■ Work to complete
Reproduce precisely the lines of the listing below, starting with the line that contains "Q: What about G33P" and stopping after the line that contains "A: Binding is"; include nothing else.

(Beginning of Records shown)

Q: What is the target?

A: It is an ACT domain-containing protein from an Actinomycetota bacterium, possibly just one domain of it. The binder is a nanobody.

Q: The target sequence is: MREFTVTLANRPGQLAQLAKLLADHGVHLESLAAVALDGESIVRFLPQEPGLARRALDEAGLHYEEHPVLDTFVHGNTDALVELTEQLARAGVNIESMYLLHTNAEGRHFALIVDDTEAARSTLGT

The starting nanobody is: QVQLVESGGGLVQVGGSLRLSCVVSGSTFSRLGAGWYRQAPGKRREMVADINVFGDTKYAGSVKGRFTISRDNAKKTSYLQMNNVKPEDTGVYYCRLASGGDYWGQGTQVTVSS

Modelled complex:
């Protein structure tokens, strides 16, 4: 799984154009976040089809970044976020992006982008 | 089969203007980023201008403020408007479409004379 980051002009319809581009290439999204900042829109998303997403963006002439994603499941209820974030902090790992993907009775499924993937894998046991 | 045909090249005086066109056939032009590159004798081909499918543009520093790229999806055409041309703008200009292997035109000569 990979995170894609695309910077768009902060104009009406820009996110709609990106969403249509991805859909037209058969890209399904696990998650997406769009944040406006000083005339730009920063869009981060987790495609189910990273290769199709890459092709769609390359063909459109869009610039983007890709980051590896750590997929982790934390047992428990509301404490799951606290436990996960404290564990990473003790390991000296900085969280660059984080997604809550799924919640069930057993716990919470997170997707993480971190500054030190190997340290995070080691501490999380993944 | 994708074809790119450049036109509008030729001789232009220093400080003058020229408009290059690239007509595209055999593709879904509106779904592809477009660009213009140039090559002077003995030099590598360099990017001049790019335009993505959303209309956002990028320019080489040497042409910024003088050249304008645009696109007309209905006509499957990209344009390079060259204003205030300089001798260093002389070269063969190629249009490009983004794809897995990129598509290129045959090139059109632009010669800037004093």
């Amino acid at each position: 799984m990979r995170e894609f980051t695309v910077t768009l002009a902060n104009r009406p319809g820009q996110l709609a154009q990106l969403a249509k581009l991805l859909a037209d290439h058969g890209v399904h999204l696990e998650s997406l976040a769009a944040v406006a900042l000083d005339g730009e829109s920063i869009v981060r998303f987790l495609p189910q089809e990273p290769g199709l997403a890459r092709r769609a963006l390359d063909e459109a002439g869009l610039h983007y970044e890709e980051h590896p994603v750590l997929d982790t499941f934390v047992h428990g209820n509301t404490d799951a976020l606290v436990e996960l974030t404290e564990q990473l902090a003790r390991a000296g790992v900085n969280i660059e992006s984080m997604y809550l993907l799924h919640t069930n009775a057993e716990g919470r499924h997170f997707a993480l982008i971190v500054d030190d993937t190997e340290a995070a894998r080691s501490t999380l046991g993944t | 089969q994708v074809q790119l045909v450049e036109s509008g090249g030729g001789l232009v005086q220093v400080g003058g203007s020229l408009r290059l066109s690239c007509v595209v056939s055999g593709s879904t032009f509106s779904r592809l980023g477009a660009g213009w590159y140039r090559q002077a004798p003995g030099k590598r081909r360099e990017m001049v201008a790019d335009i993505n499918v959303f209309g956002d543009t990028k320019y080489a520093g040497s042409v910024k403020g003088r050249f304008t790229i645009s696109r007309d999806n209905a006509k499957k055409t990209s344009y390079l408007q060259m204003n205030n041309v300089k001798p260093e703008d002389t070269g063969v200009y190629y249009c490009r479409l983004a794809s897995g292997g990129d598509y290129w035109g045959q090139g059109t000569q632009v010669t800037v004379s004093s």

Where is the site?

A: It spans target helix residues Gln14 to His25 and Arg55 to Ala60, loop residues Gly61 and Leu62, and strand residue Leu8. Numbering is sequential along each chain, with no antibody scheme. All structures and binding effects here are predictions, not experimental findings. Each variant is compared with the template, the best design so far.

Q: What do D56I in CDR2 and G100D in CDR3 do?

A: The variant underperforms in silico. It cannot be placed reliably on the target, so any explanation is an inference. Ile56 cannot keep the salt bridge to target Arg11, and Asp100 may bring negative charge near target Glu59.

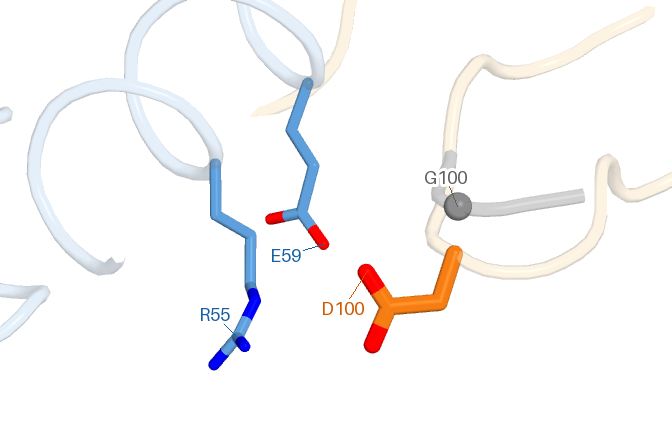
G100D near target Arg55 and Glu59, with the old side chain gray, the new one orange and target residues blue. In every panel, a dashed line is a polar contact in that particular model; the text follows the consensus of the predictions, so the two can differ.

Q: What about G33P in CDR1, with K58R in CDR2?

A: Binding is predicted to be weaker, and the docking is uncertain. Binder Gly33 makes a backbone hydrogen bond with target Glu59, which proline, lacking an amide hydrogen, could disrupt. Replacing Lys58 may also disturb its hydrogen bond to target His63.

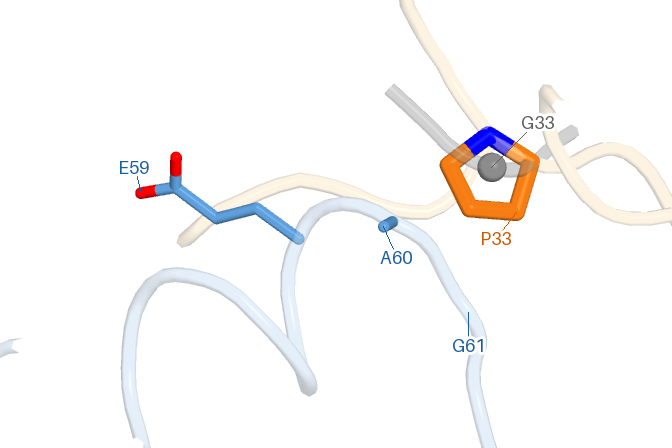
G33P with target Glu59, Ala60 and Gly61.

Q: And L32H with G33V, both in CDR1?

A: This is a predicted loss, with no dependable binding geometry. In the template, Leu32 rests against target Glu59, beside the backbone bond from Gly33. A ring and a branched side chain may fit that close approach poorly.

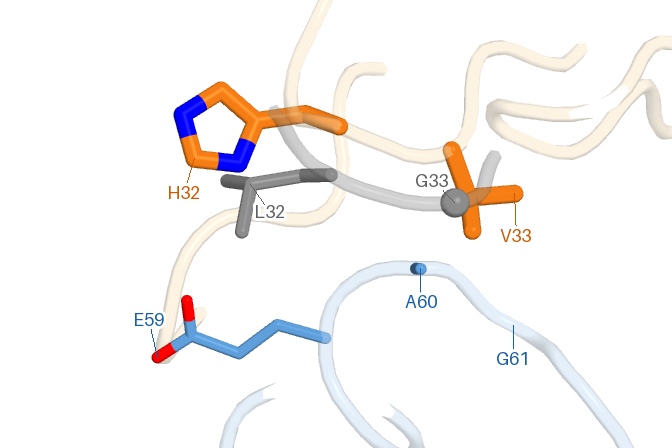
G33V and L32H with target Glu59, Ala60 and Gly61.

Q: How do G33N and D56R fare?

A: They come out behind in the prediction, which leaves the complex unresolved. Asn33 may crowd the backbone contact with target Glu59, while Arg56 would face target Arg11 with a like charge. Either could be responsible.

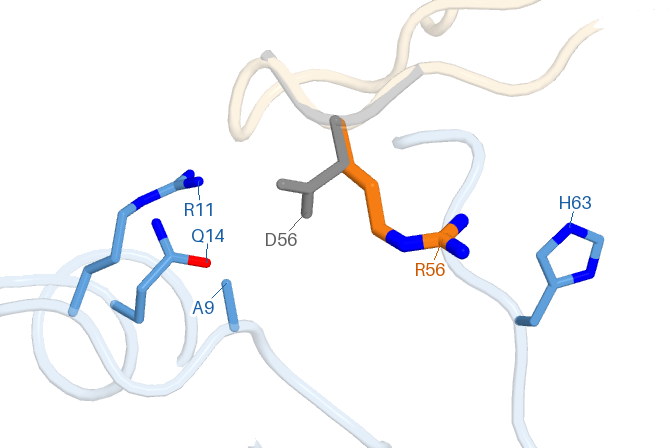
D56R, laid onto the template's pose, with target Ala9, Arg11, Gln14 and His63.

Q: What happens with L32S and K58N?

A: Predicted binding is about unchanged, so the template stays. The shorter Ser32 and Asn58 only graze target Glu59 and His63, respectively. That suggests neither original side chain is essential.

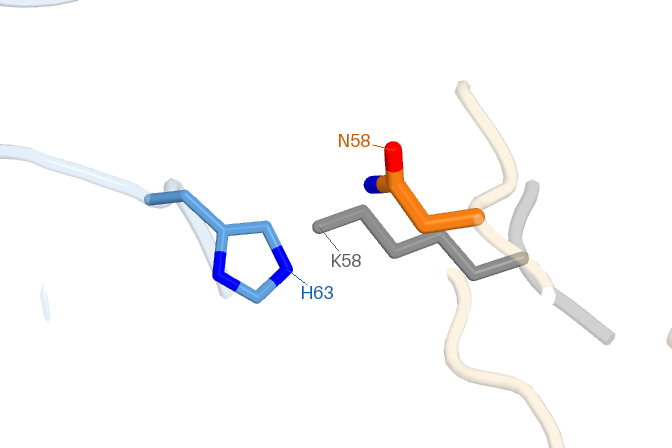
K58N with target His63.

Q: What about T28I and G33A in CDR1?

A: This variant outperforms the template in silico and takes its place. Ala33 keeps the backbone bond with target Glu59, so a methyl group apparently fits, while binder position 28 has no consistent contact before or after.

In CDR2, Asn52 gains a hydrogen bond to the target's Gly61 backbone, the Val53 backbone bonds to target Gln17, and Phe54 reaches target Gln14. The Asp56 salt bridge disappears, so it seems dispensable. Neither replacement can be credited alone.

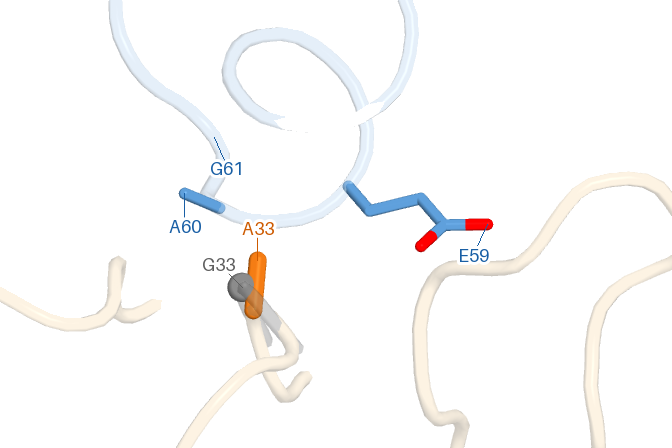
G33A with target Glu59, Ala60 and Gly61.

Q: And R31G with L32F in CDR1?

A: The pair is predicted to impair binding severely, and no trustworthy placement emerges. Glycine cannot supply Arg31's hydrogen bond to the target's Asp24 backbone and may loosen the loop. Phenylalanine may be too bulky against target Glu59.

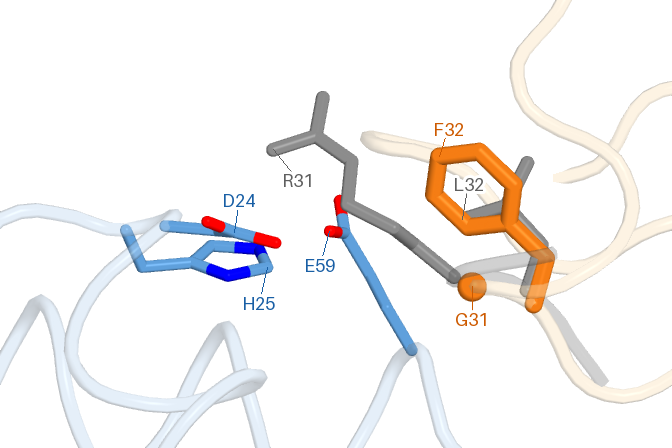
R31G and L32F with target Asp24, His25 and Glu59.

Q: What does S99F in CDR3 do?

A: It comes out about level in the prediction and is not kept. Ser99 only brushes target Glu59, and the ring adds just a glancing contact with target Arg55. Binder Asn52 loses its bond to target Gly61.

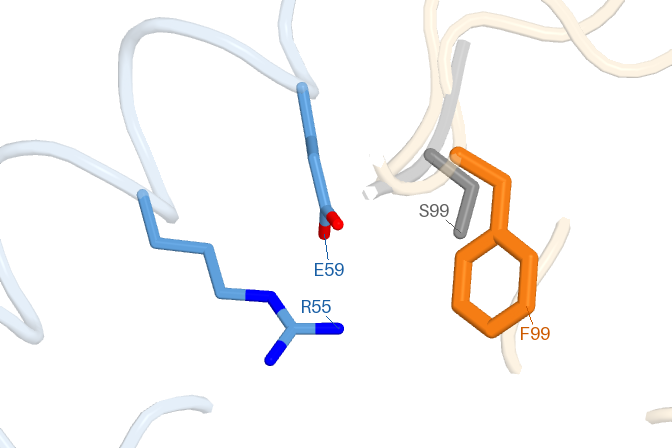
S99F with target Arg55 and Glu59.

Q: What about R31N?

(End of Records shown)

■ Result of this exercise
Q: What about G33P in CDR1, with K58R in CDR2?

A: Binding is predicted to be weaker, and the docking is uncertain. Binder Gly33 makes a backbone hydrogen bond with target Glu59, which proline, lacking an amide hydrogen, could disrupt. Replacing Lys58 may also disturb its hydrogen bond to target His63.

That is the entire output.